*** Provided data ***
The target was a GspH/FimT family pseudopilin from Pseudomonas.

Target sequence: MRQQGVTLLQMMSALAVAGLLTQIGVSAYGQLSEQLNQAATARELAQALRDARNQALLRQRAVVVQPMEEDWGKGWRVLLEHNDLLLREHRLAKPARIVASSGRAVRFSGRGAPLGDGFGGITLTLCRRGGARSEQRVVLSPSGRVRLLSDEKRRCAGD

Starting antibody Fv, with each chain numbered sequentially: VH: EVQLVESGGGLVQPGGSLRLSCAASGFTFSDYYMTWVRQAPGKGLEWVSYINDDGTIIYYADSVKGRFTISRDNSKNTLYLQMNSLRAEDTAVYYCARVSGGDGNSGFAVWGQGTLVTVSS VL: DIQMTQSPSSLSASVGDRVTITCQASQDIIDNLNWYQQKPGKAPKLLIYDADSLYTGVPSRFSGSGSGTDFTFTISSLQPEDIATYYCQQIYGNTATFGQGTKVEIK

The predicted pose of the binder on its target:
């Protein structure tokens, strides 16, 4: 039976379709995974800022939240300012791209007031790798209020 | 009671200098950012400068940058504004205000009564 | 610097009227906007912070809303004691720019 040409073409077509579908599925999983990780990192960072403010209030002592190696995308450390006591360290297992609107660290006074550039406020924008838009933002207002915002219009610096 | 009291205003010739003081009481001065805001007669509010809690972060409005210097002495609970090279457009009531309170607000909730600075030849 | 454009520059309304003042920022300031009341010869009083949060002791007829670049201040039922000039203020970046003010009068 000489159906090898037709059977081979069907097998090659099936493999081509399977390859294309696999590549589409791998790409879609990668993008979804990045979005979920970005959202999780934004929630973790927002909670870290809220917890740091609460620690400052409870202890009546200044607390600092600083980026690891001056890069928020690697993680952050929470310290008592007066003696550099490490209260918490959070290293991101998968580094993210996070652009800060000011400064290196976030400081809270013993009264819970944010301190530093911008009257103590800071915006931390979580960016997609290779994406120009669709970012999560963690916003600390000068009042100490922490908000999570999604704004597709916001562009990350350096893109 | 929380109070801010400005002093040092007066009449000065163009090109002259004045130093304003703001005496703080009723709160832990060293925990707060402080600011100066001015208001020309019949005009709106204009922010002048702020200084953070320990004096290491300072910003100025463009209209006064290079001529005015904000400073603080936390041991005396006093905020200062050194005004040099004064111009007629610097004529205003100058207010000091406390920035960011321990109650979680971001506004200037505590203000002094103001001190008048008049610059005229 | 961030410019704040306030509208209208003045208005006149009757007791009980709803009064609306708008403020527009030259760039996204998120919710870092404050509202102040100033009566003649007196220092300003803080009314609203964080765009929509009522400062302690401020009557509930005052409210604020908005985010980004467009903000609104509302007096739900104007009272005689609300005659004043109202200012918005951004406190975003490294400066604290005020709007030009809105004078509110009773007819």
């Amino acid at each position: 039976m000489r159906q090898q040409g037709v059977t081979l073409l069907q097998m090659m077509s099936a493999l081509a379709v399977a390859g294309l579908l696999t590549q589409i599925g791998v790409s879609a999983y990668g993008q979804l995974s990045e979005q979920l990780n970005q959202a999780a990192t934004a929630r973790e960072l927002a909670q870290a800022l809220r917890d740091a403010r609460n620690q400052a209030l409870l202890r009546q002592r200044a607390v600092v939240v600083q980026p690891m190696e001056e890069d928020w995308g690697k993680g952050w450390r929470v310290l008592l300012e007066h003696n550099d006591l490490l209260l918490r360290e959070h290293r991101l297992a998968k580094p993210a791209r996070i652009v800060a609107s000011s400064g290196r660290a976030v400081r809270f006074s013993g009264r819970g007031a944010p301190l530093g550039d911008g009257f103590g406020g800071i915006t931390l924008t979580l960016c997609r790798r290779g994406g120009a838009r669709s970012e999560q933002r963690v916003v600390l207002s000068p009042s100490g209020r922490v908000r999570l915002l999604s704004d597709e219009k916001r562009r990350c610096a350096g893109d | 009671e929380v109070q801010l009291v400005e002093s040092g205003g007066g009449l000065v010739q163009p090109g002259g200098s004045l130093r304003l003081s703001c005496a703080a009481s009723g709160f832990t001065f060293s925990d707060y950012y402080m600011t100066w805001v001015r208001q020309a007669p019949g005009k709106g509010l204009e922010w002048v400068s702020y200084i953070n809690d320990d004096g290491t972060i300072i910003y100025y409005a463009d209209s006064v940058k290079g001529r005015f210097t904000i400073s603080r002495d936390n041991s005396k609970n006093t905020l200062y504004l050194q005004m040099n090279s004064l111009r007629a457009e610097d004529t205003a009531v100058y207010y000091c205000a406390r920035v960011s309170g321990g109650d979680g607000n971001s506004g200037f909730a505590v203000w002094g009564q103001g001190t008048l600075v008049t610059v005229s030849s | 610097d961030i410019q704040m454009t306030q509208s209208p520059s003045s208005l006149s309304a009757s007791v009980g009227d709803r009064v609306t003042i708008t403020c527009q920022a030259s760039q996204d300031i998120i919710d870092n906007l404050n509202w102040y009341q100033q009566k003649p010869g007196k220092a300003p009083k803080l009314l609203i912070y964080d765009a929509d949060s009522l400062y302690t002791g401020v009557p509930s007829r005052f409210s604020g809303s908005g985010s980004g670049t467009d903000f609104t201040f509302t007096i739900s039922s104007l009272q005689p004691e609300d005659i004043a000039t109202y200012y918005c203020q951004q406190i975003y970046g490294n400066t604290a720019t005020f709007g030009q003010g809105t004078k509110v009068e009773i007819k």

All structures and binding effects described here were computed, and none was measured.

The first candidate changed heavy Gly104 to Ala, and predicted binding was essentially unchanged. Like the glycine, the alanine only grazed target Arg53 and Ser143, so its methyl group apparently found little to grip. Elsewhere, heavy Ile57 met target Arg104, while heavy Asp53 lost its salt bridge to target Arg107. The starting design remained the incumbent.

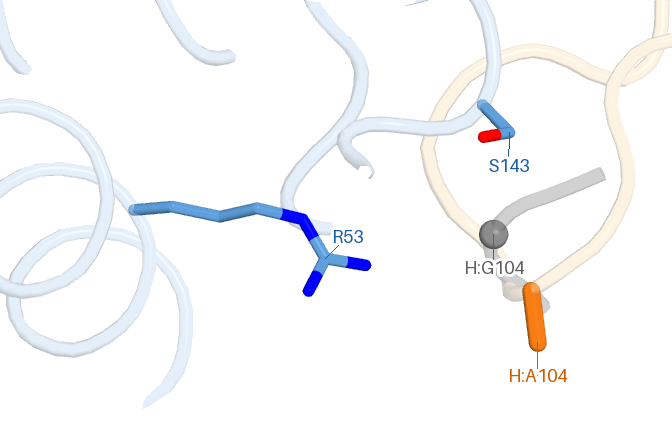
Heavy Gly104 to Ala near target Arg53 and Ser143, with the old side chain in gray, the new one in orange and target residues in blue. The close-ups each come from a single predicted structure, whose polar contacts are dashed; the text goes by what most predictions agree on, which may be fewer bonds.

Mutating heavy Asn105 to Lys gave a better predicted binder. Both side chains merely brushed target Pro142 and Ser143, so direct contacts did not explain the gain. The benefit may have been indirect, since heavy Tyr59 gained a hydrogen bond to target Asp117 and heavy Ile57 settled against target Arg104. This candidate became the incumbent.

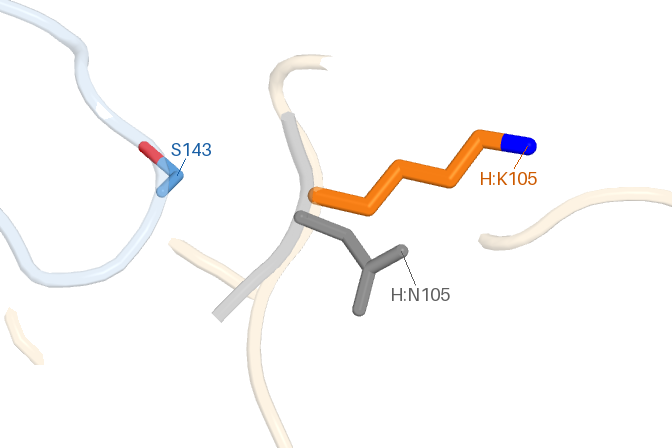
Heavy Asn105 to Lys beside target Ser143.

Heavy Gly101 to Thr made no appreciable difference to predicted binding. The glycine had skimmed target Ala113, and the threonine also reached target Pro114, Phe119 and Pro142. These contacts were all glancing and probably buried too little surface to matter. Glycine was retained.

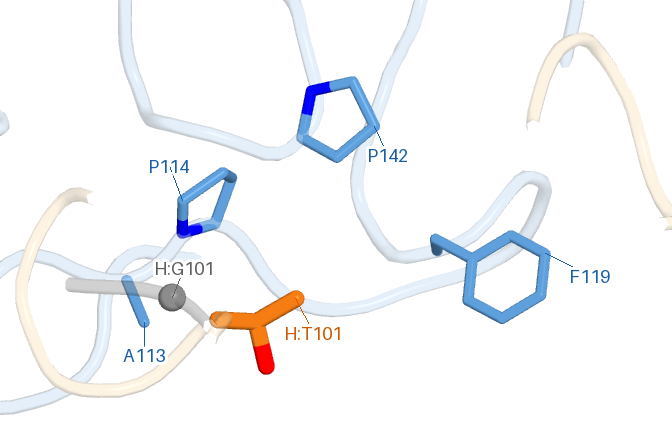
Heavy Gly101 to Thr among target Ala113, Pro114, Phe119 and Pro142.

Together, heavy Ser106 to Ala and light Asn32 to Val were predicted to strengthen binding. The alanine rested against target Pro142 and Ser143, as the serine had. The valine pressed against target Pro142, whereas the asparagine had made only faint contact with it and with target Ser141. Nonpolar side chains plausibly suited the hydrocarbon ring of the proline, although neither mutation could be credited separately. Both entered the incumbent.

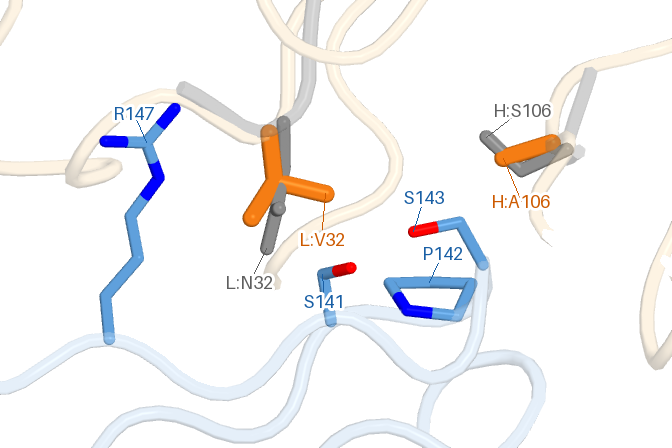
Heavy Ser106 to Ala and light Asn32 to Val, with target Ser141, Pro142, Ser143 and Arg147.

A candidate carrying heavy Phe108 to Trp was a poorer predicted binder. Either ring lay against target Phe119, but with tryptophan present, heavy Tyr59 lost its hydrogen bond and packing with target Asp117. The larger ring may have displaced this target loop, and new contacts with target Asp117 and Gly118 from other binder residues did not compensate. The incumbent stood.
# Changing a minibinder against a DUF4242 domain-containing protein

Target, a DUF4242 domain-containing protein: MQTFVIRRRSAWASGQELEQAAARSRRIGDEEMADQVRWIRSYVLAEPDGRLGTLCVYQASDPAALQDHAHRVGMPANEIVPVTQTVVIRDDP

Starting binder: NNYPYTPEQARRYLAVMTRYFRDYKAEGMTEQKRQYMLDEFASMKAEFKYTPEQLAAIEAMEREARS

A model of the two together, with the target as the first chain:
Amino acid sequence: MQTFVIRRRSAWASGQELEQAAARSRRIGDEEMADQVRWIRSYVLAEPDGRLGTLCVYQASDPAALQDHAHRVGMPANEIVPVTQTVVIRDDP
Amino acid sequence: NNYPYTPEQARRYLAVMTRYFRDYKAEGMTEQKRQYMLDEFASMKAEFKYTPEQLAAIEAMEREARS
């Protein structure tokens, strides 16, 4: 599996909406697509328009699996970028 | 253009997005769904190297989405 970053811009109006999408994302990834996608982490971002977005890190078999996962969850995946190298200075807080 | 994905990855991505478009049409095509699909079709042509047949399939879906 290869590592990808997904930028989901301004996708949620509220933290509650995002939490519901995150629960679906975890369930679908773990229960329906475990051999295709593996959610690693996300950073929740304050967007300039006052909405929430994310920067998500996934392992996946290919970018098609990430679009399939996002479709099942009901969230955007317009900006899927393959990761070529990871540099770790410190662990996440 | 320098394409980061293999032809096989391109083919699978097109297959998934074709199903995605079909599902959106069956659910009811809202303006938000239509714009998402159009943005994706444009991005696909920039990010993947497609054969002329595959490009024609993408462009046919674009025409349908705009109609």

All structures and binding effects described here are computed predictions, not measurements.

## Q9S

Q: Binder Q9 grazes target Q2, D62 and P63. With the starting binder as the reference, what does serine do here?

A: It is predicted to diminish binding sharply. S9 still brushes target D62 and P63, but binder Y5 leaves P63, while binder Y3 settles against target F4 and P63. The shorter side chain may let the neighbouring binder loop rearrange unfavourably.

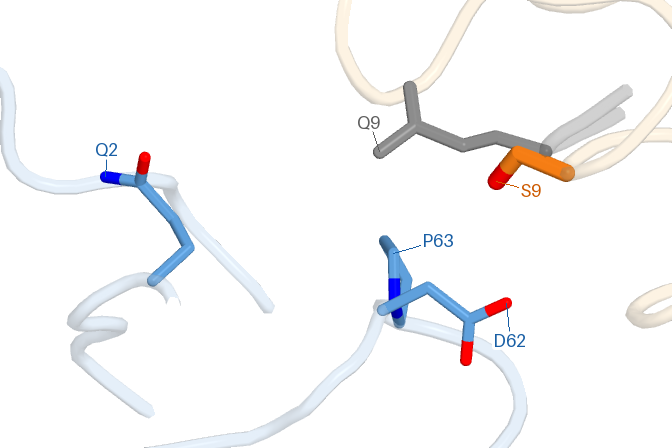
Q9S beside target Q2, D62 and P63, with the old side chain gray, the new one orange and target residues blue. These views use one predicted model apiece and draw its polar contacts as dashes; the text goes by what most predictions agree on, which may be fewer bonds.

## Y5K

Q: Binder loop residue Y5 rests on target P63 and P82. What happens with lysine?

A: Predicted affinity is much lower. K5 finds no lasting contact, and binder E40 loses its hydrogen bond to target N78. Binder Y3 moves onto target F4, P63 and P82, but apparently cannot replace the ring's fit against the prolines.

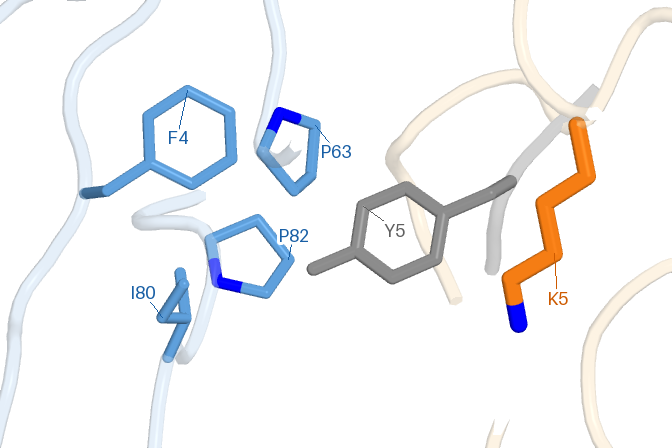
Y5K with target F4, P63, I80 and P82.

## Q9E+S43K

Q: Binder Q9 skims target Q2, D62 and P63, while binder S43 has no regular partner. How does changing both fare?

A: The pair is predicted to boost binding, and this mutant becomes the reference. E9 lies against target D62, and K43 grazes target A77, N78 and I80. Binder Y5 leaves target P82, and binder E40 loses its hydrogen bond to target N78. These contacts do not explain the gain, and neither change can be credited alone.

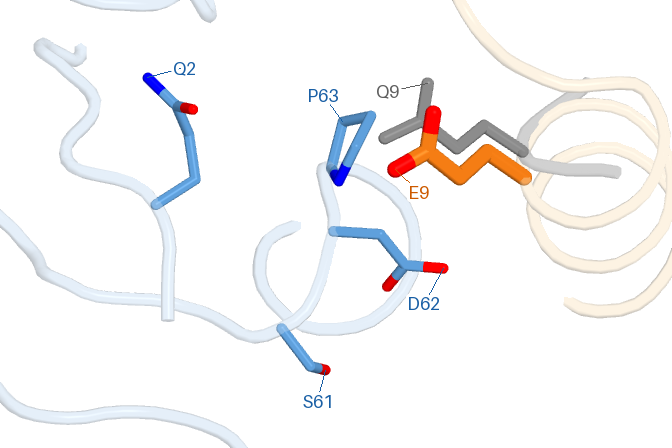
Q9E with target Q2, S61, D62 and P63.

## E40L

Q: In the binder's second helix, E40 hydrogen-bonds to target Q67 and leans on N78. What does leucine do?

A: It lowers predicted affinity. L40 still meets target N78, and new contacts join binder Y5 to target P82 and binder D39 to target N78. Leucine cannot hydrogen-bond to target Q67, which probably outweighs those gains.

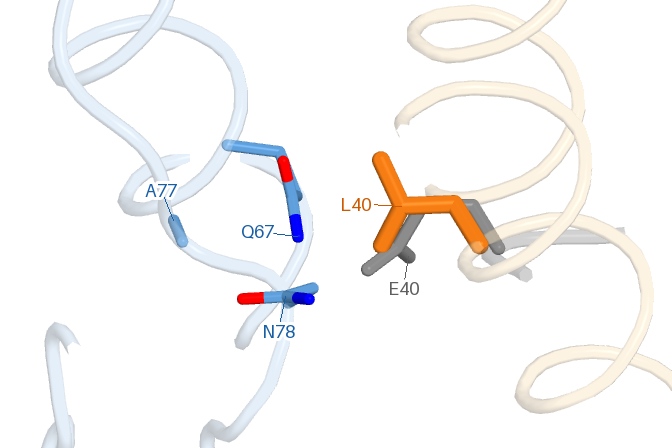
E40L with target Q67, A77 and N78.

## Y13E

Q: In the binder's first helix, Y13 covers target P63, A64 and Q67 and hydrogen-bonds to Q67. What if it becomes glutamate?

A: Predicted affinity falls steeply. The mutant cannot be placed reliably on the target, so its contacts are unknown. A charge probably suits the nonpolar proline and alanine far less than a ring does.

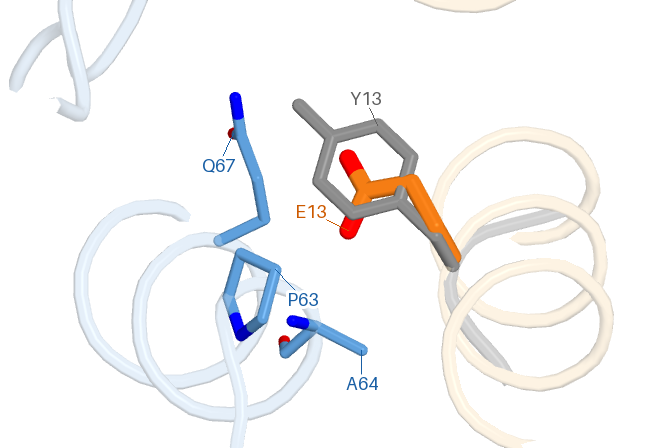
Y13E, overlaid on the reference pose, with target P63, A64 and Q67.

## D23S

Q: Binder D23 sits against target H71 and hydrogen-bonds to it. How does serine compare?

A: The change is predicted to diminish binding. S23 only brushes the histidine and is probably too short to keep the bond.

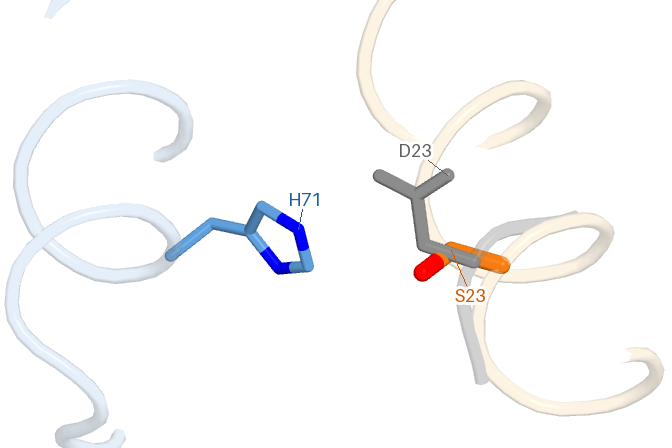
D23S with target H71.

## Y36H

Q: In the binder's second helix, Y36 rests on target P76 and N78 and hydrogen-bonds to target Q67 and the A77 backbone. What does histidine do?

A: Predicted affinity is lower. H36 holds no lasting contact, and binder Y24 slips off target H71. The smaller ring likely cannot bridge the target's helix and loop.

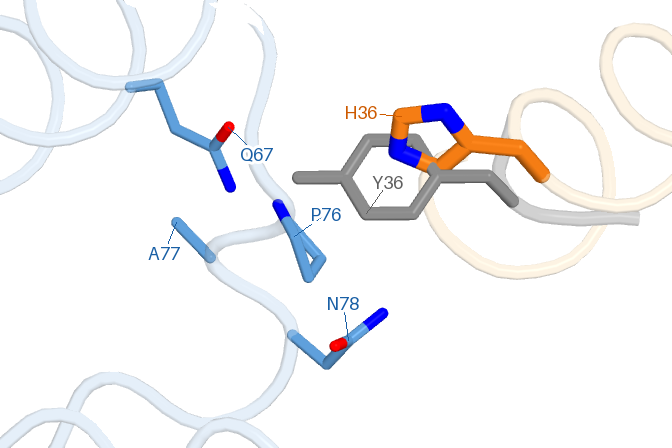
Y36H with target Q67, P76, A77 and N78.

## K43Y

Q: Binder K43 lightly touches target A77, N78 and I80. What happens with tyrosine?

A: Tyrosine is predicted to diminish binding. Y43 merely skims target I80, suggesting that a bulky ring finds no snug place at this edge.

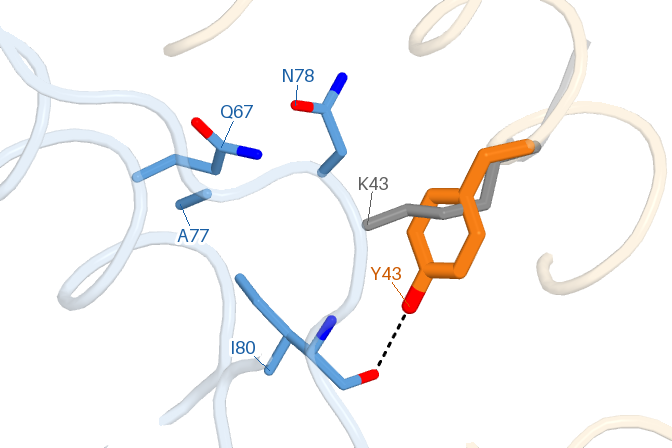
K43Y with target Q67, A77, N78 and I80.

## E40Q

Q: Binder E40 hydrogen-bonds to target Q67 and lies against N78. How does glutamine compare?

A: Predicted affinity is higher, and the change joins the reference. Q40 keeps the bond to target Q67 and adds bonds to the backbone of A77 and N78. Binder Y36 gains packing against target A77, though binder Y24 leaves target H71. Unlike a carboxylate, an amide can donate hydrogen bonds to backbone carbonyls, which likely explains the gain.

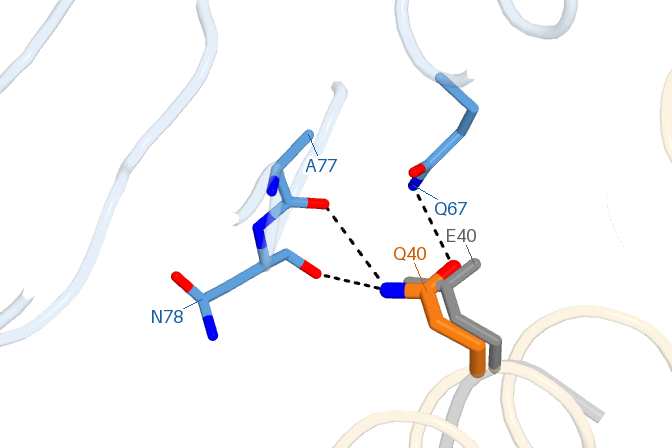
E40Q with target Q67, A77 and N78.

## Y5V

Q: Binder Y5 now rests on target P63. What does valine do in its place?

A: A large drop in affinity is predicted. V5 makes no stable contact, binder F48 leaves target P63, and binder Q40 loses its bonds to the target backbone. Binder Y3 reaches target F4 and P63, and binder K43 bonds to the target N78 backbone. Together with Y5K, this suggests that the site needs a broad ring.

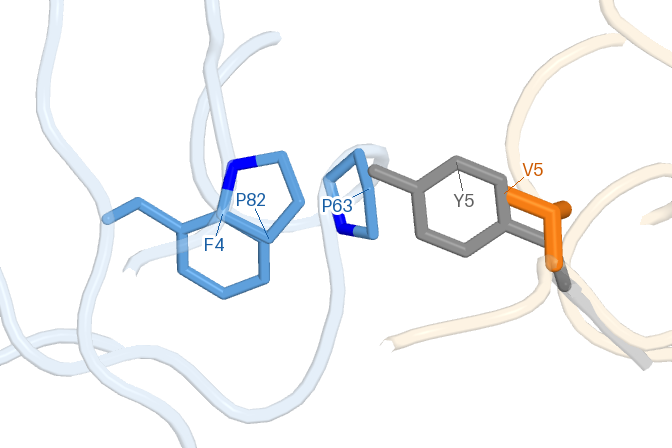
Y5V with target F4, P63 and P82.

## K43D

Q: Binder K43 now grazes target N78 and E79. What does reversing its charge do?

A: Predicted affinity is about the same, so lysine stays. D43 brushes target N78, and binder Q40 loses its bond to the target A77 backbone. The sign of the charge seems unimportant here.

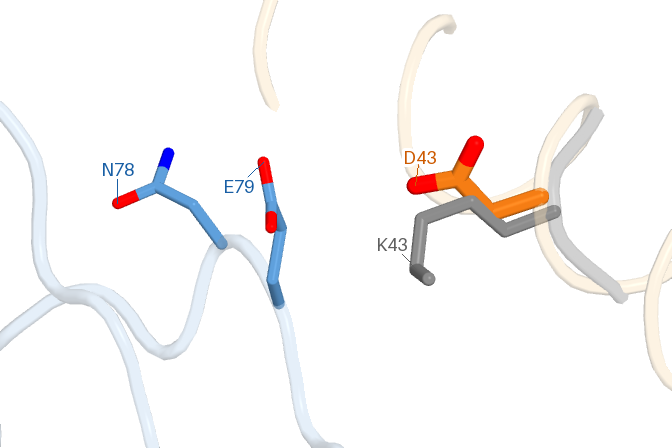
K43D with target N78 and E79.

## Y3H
*** End of Provided data ***
Every line of the entries that includes "computed" must be copied into the answer.

Solution below =
All structures and binding effects described here were computed, and none was measured.
All structures and binding effects described here are computed predictions, not measurements.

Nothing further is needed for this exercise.